Marcinha não come carne de bode porque lembra do seu aniversário de cinco anos. O pai, que havia matado o animal para oferecer aos padrinhos dela, disse que a partir daquele momento ela moraria com eles porque já não tinha mais condições de criá-la. A menina foi embora de casa chorando e, por mais que pedisse para ir à escola, mal pôde estudar porque precisava ajudar a mãe adotiva com trabalhos de crochê que vendia.
“Minha madrinha dizia que, pra eu aprender a assinar o nome, não precisava sair de casa. Eu também não podia brincar, então fui trabalhar”, conta. Só lhe era permitido brincar com uma boneca aos domingos e se ela houvesse cumprido o que a madrinha esperava que produzisse durante a semana.
Marcinha casou aos 16 anos. Mal havia concluído o segundo ano do ensino fundamental, quando engravidou do primeiro filho, no ano seguinte. Pariu no meio de uma grande seca, que castigou o sertão durante quatro anos. O filho nunca tomou uma mamadeira grande porque a família não tinha condições de pagar o leite, e ela trabalhava lavando roupa e fazendo faxina para completar a renda de casa.
“Mas eu sempre pensava que, no dia que tivesse chance, ia estudar”, lembra. Concluiu os estudos muitos anos depois, graças às aulas do Telecurso 2000, um programa de TV que ensinava disciplinas do ensino fundamental e médio.
Mas conhecimento mesmo Marcinha diz que só conquistou depois que ganhou a primeira cisterna, com os cursos na ONG. “Eu passei a dar valor ao que eu produzia e aprendi que, dessa terra onde tantas vezes me perguntei se ia ser capaz de sobreviver, a gente pode aproveitar tudo. Vi que tinha uma riqueza que não sabia usar”, diz.

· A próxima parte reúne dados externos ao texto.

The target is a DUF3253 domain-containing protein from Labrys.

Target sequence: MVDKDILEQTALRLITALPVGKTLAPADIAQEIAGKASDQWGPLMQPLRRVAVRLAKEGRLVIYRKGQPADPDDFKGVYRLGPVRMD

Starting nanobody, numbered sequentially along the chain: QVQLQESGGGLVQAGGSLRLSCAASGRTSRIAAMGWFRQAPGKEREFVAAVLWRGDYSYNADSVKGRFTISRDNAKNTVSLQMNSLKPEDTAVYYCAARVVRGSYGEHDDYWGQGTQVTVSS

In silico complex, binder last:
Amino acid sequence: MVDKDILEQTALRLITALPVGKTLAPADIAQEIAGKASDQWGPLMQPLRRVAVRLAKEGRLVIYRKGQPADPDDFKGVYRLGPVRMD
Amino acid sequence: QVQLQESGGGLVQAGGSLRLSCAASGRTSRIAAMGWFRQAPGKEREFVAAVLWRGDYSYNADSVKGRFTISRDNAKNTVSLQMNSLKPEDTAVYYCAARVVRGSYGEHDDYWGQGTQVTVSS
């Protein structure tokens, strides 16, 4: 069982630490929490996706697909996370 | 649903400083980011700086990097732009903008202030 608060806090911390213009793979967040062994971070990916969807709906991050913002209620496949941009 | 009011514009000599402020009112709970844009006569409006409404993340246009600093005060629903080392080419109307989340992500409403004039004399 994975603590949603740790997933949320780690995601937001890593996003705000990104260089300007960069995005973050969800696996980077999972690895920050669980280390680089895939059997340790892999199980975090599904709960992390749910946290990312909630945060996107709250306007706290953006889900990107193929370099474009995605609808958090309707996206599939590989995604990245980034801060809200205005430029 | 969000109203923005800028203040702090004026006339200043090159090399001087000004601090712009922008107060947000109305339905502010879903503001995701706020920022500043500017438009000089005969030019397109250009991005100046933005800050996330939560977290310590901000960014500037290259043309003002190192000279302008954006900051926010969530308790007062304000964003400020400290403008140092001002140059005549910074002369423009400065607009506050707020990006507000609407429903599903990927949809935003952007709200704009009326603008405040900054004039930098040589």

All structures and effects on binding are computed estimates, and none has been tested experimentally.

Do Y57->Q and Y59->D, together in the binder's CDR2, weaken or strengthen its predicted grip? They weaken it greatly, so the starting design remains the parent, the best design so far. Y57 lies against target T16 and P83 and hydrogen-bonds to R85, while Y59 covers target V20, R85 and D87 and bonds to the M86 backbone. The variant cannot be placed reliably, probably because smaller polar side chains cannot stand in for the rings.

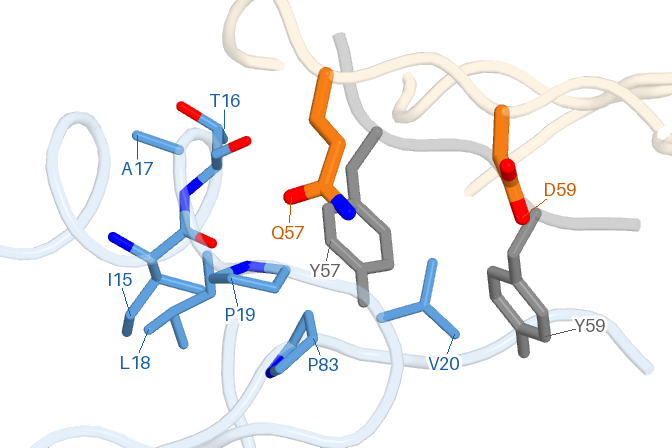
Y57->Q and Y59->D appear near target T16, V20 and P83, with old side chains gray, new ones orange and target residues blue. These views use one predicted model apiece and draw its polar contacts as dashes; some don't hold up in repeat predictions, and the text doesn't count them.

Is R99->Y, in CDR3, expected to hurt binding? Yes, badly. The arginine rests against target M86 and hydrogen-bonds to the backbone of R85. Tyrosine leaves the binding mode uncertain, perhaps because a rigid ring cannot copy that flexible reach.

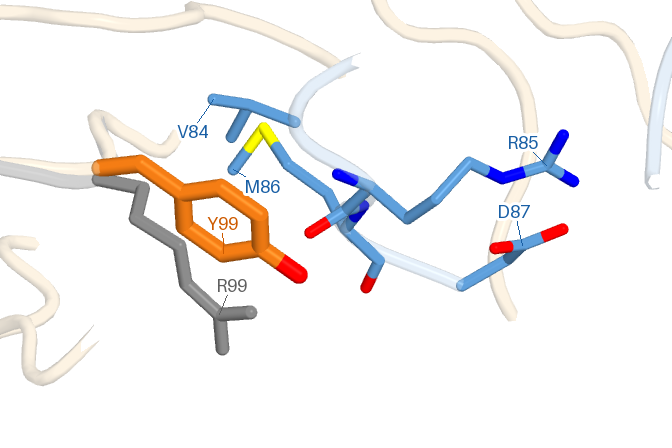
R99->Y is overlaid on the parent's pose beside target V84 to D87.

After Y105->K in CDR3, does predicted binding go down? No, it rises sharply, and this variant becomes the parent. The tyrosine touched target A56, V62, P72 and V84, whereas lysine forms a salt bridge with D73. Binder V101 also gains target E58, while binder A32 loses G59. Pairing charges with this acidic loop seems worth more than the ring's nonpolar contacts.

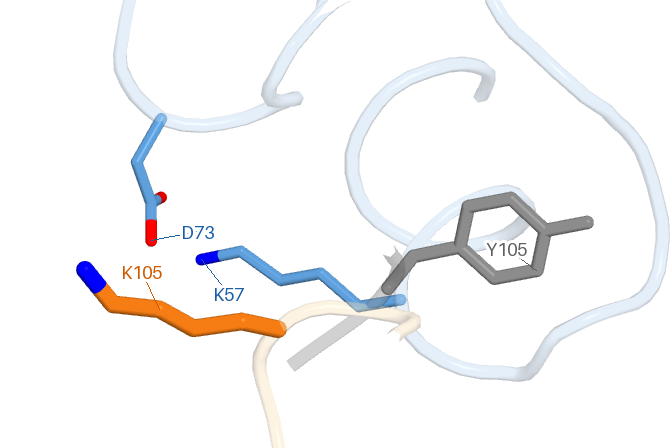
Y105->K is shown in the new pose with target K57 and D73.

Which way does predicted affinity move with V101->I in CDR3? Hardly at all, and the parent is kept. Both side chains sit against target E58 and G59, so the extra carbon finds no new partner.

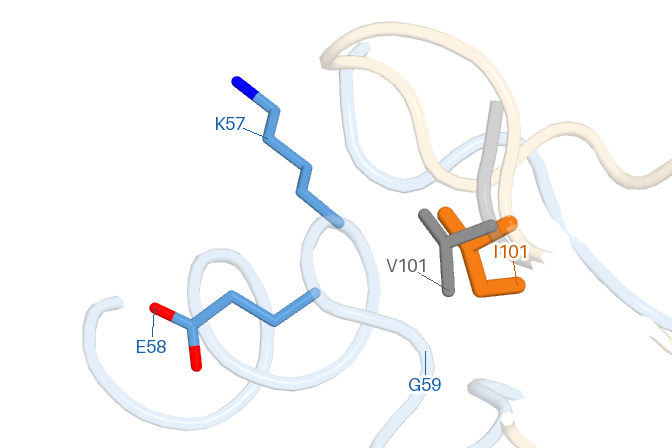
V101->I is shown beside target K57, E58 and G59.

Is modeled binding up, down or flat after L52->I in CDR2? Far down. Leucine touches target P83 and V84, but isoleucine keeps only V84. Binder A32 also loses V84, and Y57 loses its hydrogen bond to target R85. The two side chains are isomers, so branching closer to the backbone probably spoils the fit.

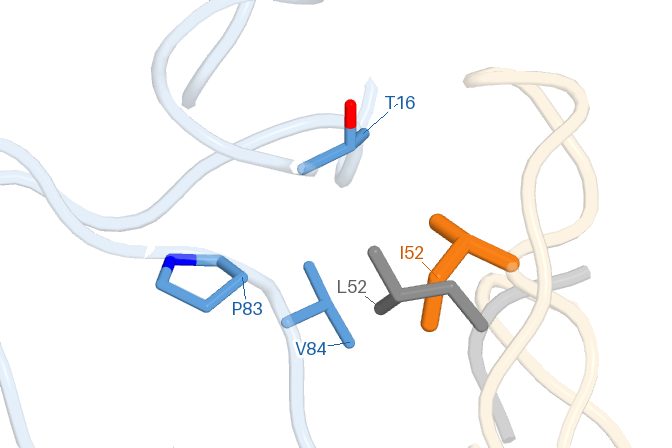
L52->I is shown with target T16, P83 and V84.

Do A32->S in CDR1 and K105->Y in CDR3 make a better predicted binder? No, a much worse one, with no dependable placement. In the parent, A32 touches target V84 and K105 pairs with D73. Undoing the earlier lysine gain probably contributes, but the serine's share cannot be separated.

Marcinha vive hoje implantando o que aprendeu nas inúmeras reuniões e cursos que participou com agricultores da região. Conhecedora de seu lugar, está o tempo todo reinventando formas de conviver com o semiárido.
A experiência a levou para muitas outras cidades brasileiras e também para alguns países do corredor seco da América Latina. Nos eventos em que participa, explica as técnicas de gotejamento, uma forma de aguar as plantações economizando água. Também conta como aprendeu a reutilizar a água do banho e da roupa para aguar as fruteiras. E do minhocário que mantém para fazer a compostagem utilizada na produção de seus orgânicos.
A mulher do sertão não se formou em uma universidade, mas é detentora de um diploma simbólico: o de aprender a conviver com a emergência climática, o grande desafio da humanidade para os próximos anos. “Não troco o meu diploma pelo de médico nenhum. Tá pensando que meu conhecimento não é tão rico como o teu? Eu entendo o lugar onde eu vivo. Isso é o maior privilégio que eu poderia ter.”